If you can get your head around this, the concept really isn't very complicated.

Wow, I am amazed that none of the answers mentioned leap seconds.

A day is defined by the average time it takes 'the sun to rotate around earth'. See the picture below, 24 hours passed between step 1 and 3. The time between step 1 and 2 is slightly shorter (~4 minutes shorter) and is called sidereal day. So the a day the reference point is the Sun, while for the sidereal day the reference are celestial objects.
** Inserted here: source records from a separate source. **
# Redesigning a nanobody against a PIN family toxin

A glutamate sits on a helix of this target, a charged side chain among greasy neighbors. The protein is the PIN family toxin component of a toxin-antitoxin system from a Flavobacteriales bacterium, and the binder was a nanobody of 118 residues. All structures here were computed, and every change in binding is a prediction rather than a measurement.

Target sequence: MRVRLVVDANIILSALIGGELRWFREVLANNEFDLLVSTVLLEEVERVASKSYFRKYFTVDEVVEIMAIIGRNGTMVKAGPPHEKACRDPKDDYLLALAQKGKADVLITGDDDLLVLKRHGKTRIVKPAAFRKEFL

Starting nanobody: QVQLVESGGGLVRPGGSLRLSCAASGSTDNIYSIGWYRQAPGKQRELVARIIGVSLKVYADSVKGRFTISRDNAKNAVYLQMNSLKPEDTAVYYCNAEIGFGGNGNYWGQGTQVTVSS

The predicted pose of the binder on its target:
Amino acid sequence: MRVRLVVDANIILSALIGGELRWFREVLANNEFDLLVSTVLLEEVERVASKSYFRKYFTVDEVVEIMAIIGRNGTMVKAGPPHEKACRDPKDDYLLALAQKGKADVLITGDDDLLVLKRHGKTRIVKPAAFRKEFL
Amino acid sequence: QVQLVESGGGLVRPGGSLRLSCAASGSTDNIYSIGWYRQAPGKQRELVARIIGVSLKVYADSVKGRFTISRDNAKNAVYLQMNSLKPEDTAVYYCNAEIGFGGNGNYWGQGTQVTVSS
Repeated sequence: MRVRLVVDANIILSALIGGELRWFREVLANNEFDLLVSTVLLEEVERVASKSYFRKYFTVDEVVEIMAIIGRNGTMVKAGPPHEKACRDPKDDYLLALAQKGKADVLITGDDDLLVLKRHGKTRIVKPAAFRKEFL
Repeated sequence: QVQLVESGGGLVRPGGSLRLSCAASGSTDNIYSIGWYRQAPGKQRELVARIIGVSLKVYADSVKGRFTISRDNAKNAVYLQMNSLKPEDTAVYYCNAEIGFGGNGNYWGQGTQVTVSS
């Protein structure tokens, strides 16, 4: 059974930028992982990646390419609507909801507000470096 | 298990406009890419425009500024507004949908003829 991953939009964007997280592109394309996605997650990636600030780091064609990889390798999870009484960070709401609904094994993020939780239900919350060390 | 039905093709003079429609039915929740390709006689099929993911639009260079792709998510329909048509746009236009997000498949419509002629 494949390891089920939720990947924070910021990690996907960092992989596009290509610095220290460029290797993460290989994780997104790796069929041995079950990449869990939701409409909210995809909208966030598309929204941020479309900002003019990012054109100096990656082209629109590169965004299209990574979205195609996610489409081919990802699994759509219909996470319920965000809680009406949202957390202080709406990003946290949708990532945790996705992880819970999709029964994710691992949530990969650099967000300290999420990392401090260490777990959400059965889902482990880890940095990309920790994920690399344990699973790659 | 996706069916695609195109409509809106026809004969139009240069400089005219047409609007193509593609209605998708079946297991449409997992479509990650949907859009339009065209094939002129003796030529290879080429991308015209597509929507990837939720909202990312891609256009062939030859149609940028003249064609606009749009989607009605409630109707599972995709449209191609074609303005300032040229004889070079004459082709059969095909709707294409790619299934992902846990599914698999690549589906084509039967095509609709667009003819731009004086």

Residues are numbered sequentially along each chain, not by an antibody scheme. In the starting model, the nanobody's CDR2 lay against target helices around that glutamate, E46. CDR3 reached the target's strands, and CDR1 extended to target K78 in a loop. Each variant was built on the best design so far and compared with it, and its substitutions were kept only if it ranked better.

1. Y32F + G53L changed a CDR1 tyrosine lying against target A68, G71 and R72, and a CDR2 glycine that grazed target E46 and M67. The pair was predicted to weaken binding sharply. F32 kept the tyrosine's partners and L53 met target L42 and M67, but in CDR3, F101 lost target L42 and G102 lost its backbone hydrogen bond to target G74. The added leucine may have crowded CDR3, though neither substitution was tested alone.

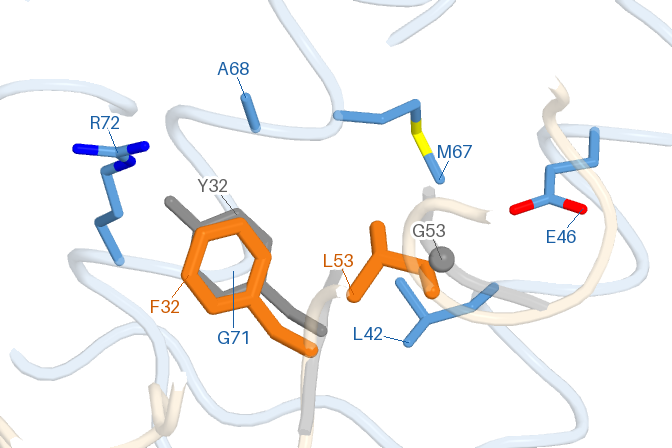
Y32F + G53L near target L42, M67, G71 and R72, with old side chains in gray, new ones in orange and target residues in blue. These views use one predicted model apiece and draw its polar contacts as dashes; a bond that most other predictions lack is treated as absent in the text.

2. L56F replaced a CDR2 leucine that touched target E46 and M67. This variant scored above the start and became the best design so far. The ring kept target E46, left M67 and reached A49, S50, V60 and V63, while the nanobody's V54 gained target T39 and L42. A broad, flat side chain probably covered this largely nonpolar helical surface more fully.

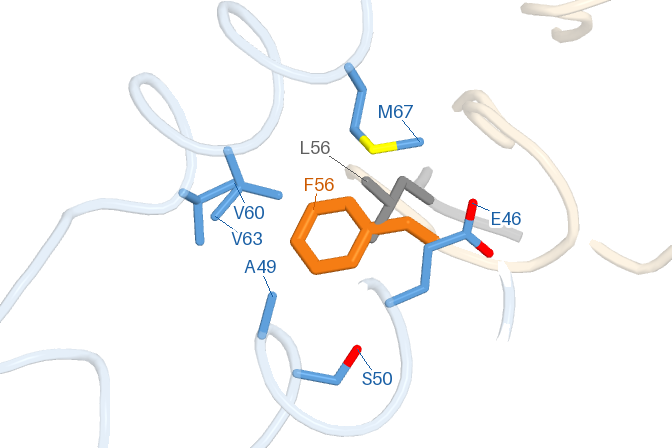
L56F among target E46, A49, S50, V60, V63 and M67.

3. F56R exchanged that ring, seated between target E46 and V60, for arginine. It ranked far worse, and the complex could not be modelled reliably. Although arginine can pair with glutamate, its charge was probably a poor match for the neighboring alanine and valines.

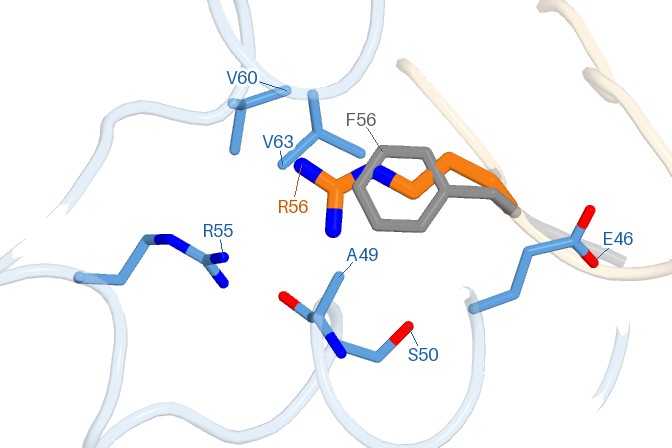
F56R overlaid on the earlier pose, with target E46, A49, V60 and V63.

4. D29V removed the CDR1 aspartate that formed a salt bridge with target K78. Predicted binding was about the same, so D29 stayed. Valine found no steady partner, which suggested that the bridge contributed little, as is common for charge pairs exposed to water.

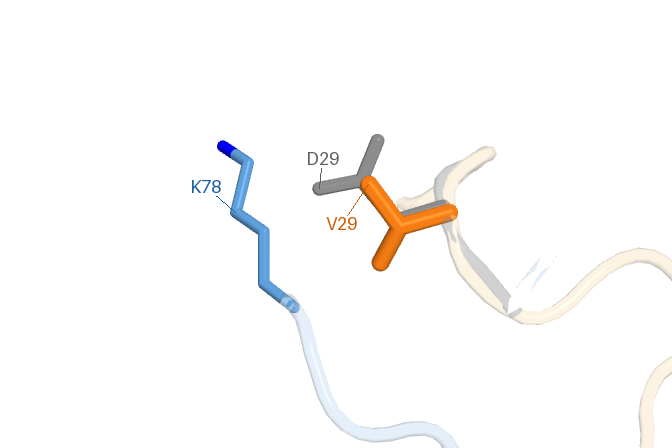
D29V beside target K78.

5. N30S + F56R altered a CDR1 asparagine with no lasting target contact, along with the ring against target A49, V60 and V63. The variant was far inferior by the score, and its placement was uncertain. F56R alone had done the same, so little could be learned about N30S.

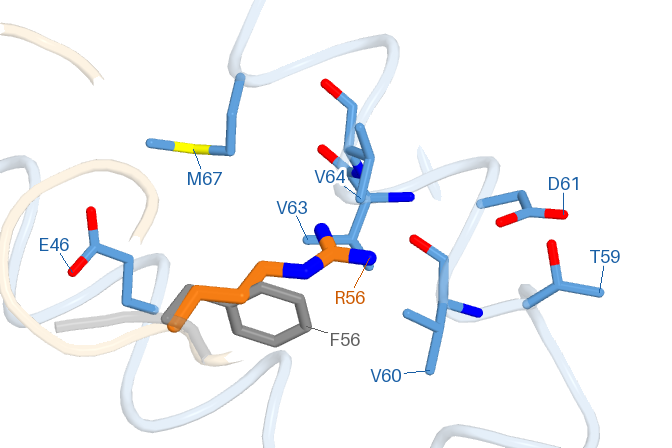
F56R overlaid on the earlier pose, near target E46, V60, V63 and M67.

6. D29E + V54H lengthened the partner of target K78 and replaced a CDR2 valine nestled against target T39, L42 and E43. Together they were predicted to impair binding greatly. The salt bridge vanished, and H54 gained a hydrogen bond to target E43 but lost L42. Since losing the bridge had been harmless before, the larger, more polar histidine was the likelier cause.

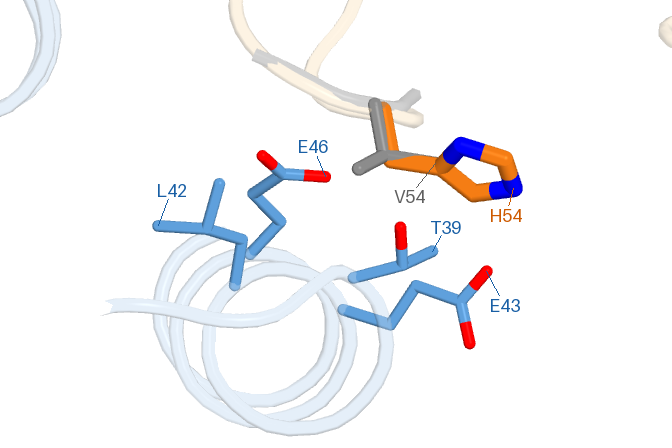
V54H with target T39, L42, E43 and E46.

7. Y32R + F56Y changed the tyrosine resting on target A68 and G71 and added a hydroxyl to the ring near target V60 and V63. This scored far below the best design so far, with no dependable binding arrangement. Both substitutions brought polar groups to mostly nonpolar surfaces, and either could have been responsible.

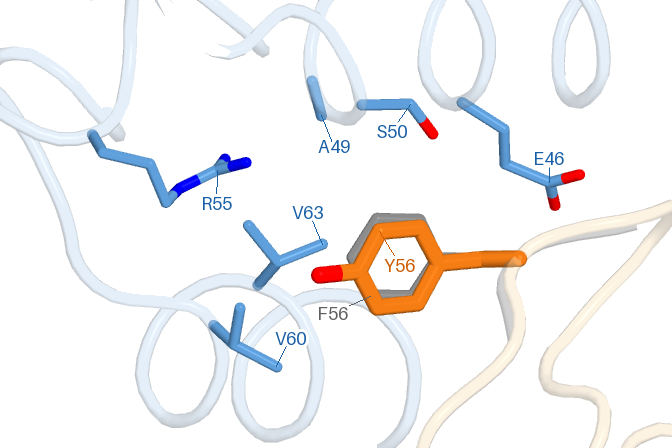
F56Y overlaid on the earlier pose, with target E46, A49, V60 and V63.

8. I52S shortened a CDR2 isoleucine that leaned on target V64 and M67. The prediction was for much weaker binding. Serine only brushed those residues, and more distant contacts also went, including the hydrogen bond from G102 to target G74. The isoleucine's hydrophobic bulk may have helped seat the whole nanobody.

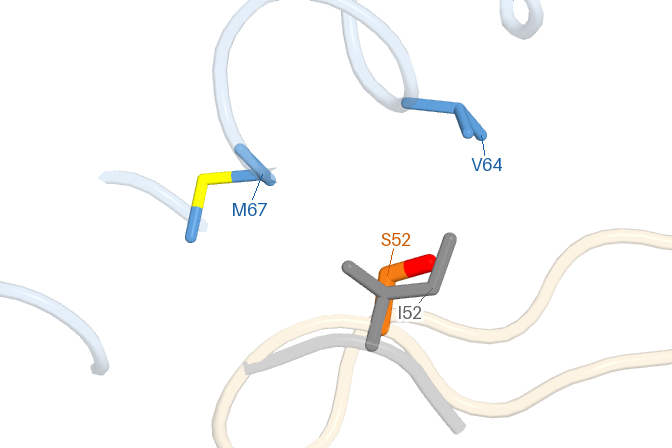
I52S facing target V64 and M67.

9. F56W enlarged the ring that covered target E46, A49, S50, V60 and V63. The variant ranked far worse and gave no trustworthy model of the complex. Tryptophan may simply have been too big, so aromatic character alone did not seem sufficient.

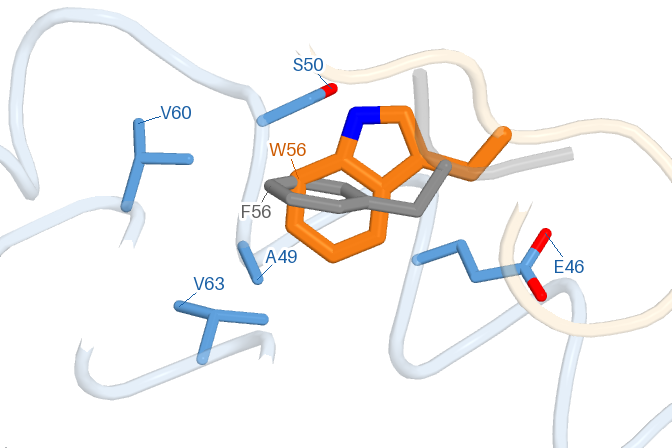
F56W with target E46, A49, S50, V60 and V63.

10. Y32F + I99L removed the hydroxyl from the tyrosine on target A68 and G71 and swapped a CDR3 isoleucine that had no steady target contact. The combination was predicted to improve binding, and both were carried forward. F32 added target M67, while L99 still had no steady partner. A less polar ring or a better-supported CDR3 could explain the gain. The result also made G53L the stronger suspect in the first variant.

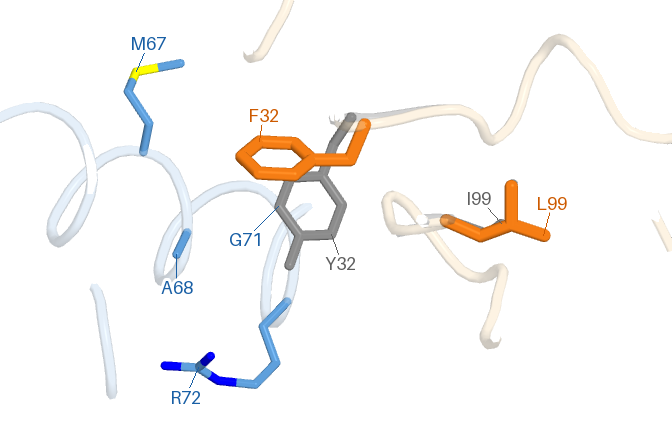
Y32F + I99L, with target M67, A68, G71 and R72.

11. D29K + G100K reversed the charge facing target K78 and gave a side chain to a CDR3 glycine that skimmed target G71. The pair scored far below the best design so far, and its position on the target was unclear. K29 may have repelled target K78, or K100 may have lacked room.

Unfortunately, as a clever person may note, the period of Earth's rotation can vary in time, but the definition of 1 second is fixed (based on cesium radiation cycles). If we define a day as a 24*3600 seconds then it will also be fixed and hence unable to accommodate the variability of Earth's rotation period. We are lucky as the average solar period is currently very close to 24*3600 seconds.

However, in case the time of day goes out of sync we have a leap seconds such that we can make certain days slightly shorter or longer if desired - eg we can make 3rd of November 2020 last 24*3600 + 1 seconds instead of the usual, this way we ensure that the time is always in sync.

It will be interesting to see what happens in the future when the earths rotation slows down - will we have, say 3599 seconds per hour? :) Adjusting the definition of a second or an hour is definitely a bad idea, so are constant leap seconds. I guess we will have a leap minute ~4 times a year (on regular predefined times) to keep the solar time in sync.